Policyholders' exercise of governance rights varies dramatically among mutual insurers. Participation may be affected by a number of causes, including level of company communication, policyholder approval or disapproval of the insurer's current performance, the nature of the insurer's business or the mission of the mutual insurer and the composition and specific interests of its members.
A citizen who has the right to vote for elected officials and chooses not to exercise that right does not see that right diminished. Similarly, even if a policyholder chooses not to vote, it reflects an individual choice which rests with the policyholder, but in no event diminishes this right.
In significant transactions, the eligibility of members to vote, timing of notices to members, and the form of the information provided to the members are controlled by general corporate law and specific laws applicable to mutual insurance companies, as well as the charter and bylaws of the mutual company. Timing and form of notices are crucial to a member's ability to understand a proposed transaction. It is important, especially in controversial transactions, that mutual insurers do not rely solely on legal notices but instead use as many forms of communication as possible to constantly educate policyholders and other interested parties.
A mutual policyholder's right to participate in the profits or surplus of a mutual insurance company may be referred to as participation rights. Profits of a mutual company may be used to benefit members in four ways: addition to surplus, premium credits, policy dividends, or premium reductions. How and when a policyholder will receive a participation benefit is a decision made under the direction and control of the board of directors.
One of the most important goals of any mutual insurance company is to create a financially strong organization that will be able to serve its members well into the future. Past and present members contribute to the insurer's surplus for the benefit of both current and future policyholders. A significant benefit for a mutual policyholder is the insurer's ability to retain sufficient surplus to prevent the need for frequent variations in premiums, and to dampen the effects of extraordinary periodic underwriting losses. Addition to surplus is a valid and necessary use of insurer gains, providing benefit to policyholders.
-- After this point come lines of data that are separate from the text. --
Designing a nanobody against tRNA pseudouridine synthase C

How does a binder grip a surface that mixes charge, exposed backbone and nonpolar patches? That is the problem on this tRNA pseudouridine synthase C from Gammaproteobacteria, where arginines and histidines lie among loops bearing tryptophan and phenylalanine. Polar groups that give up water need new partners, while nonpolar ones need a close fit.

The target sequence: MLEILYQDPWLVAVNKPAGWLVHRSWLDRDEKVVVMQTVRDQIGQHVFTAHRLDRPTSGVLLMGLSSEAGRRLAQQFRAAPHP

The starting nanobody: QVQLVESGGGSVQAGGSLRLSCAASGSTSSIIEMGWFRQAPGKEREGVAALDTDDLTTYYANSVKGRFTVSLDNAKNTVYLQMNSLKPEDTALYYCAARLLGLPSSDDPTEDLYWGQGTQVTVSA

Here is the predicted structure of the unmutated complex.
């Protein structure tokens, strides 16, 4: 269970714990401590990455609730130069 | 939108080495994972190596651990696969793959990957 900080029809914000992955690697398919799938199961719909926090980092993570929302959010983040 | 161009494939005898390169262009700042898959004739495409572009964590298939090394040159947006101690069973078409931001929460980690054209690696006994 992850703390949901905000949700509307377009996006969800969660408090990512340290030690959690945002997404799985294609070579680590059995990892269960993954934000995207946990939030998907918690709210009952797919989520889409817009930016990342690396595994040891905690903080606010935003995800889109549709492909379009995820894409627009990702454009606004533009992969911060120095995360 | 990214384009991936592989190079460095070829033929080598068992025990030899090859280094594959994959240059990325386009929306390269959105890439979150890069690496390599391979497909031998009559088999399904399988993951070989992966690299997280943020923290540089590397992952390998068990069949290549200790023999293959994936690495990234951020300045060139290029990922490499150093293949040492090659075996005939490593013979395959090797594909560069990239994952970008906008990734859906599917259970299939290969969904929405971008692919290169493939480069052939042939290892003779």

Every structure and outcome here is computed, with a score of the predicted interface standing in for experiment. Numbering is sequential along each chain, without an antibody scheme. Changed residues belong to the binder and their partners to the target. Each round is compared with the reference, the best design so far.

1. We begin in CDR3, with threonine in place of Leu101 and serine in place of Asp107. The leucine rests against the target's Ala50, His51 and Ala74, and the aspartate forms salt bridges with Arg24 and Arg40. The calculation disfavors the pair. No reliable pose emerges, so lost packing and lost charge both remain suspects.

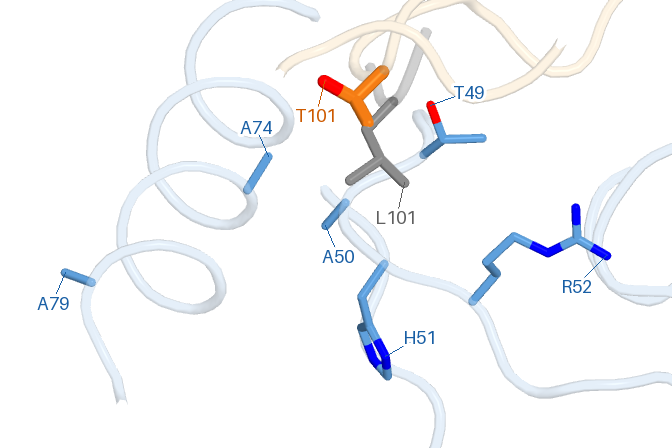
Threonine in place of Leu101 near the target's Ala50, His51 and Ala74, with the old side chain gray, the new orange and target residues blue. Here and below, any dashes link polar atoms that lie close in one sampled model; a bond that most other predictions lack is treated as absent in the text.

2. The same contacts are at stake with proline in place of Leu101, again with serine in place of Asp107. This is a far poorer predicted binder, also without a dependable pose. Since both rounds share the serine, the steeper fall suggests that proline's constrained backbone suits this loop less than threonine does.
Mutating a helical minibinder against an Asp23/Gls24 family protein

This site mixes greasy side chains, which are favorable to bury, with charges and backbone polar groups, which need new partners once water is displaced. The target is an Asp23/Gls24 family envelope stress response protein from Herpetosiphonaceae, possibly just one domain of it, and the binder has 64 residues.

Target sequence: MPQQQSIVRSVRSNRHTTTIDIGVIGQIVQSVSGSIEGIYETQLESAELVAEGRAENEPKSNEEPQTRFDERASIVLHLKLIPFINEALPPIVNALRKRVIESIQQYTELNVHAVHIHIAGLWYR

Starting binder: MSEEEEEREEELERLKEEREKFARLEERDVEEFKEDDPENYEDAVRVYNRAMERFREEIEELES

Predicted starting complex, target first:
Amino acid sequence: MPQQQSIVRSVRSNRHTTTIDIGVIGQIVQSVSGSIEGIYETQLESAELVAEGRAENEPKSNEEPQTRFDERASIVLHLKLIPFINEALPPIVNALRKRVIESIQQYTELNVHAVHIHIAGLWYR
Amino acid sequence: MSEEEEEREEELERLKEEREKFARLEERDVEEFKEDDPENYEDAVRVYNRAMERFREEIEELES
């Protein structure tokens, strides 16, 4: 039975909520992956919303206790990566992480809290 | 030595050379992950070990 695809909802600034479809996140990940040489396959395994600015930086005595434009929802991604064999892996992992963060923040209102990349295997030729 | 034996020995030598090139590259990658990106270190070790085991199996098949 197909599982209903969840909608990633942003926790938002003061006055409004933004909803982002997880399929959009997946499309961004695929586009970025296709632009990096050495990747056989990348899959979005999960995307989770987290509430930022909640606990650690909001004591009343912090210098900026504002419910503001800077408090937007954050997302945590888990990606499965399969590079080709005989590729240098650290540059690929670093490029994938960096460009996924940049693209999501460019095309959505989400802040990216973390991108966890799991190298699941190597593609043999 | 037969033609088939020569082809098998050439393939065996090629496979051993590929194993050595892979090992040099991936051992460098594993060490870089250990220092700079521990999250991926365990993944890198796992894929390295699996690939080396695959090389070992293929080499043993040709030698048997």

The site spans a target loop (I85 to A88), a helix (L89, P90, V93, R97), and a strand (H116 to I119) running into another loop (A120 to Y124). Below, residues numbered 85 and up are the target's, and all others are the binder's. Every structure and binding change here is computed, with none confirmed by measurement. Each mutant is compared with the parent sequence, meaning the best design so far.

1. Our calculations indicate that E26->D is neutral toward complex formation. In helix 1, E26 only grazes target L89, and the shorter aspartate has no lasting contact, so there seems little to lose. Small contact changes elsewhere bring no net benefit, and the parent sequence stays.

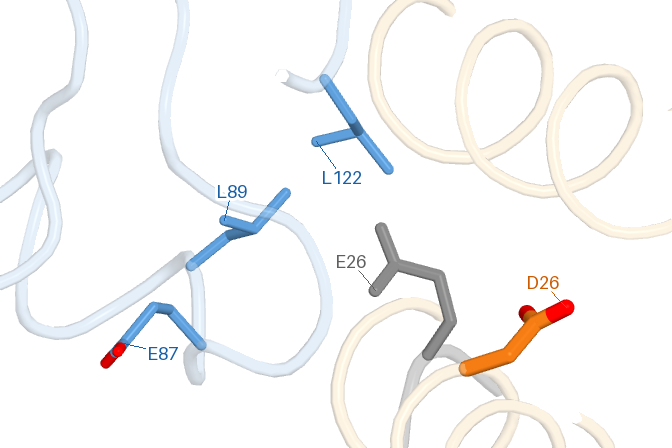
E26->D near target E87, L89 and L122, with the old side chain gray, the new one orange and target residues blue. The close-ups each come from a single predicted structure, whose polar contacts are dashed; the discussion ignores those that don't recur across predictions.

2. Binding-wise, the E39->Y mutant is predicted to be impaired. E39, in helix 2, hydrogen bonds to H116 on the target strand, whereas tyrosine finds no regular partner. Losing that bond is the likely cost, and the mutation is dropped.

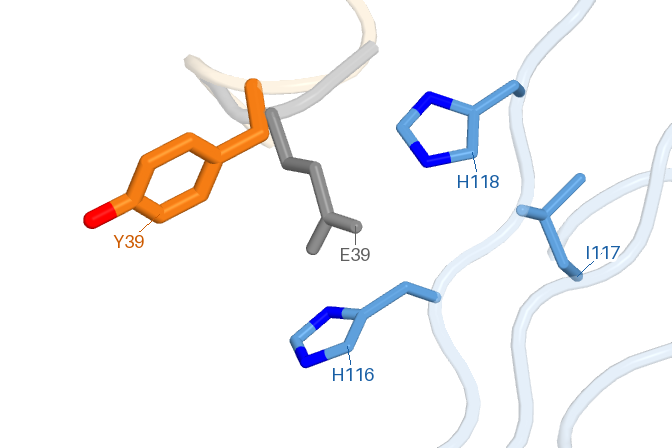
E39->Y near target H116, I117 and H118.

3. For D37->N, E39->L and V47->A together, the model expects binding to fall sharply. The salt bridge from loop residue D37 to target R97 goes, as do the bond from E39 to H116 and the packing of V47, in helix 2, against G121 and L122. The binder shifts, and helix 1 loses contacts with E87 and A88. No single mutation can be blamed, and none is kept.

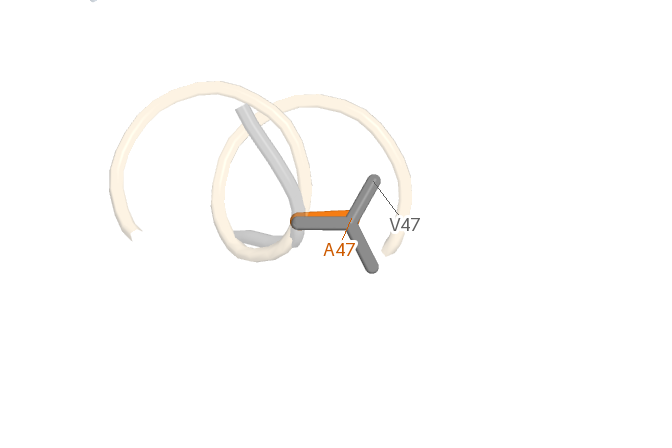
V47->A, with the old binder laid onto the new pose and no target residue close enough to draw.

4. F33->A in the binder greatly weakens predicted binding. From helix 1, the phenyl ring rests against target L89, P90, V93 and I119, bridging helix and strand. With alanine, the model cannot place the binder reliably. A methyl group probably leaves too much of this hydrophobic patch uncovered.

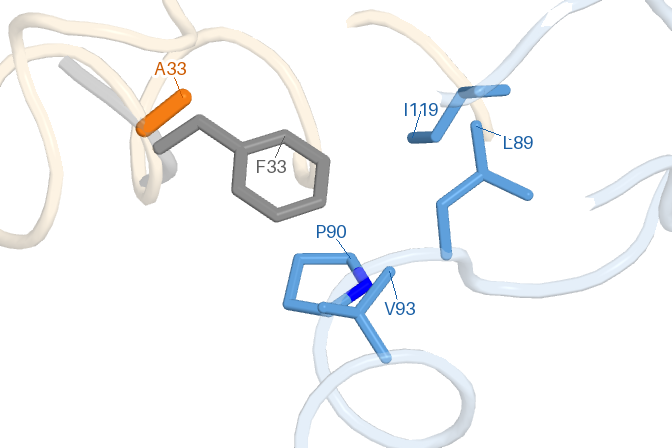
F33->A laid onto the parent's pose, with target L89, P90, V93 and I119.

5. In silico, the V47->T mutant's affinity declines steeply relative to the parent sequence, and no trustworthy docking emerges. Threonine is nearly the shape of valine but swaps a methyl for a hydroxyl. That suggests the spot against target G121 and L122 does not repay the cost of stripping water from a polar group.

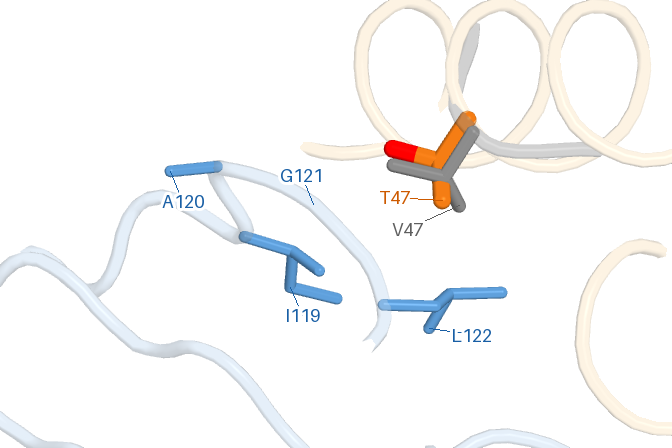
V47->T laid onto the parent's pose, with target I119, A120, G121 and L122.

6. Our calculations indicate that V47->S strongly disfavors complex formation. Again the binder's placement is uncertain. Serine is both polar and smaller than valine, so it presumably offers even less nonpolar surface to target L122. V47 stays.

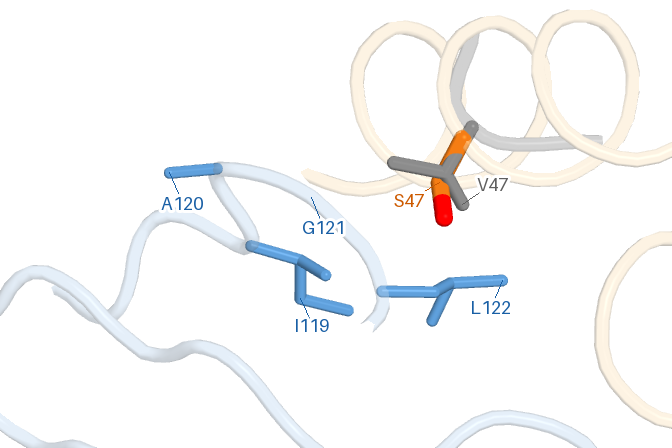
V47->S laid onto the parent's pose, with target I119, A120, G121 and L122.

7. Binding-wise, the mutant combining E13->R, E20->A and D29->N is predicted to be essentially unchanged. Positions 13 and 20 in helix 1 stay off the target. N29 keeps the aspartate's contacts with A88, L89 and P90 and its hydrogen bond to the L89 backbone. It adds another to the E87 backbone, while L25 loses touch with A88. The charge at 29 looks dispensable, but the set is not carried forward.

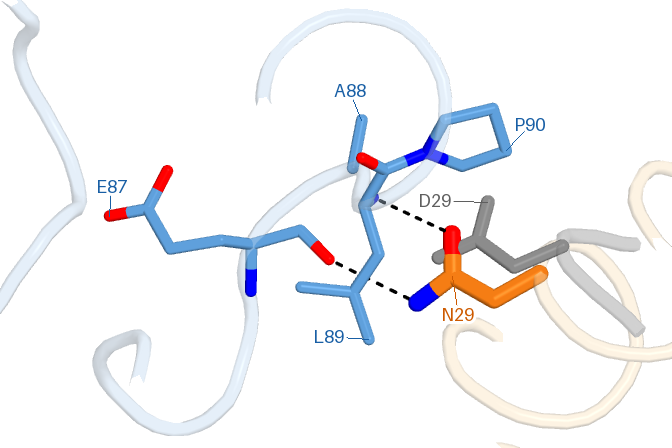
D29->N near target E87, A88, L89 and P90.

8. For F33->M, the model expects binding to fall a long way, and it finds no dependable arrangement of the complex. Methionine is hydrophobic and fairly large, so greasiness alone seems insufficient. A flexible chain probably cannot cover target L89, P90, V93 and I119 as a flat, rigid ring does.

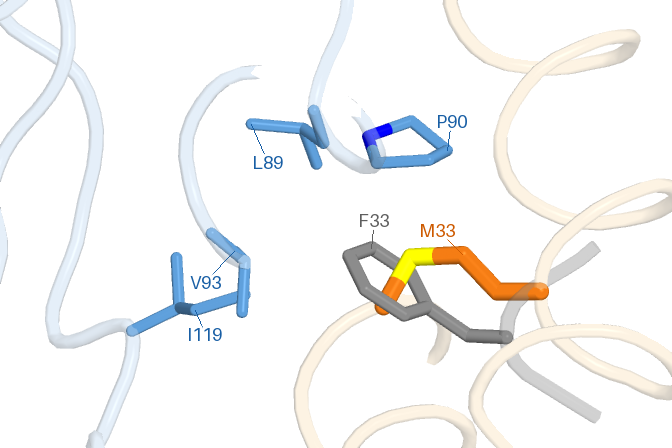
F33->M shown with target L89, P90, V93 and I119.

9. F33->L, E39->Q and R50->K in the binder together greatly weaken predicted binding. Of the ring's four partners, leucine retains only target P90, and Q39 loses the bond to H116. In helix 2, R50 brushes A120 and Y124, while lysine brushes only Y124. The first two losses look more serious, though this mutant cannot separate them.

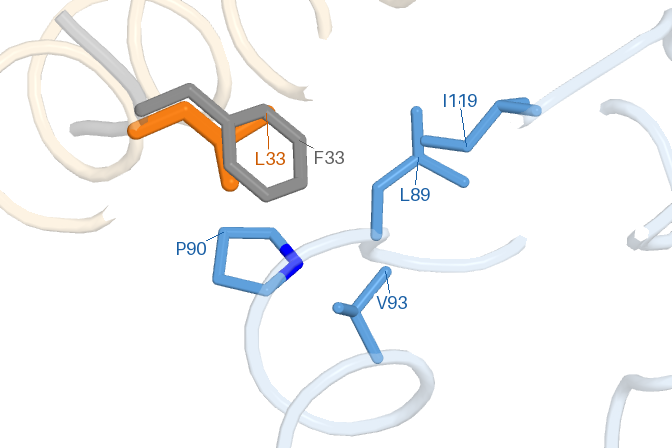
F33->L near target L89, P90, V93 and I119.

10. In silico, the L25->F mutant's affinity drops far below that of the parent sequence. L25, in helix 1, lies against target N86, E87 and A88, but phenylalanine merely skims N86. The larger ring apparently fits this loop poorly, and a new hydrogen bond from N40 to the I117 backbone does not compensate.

Accordingly, policyholders only have the right to receive a dividend if and when it is declared by the board of directors. They may also have the right to participate in the distribution of the company's surplus, but only if permitted by State statute and only if the board of directors and the policyholders approve either a decision to convert to stock ownership form or the company is liquidated. The right to participate in the surplus of the company is conditional, transitory and not guaranteed. No member has a right to "cash out" his individual membership interest.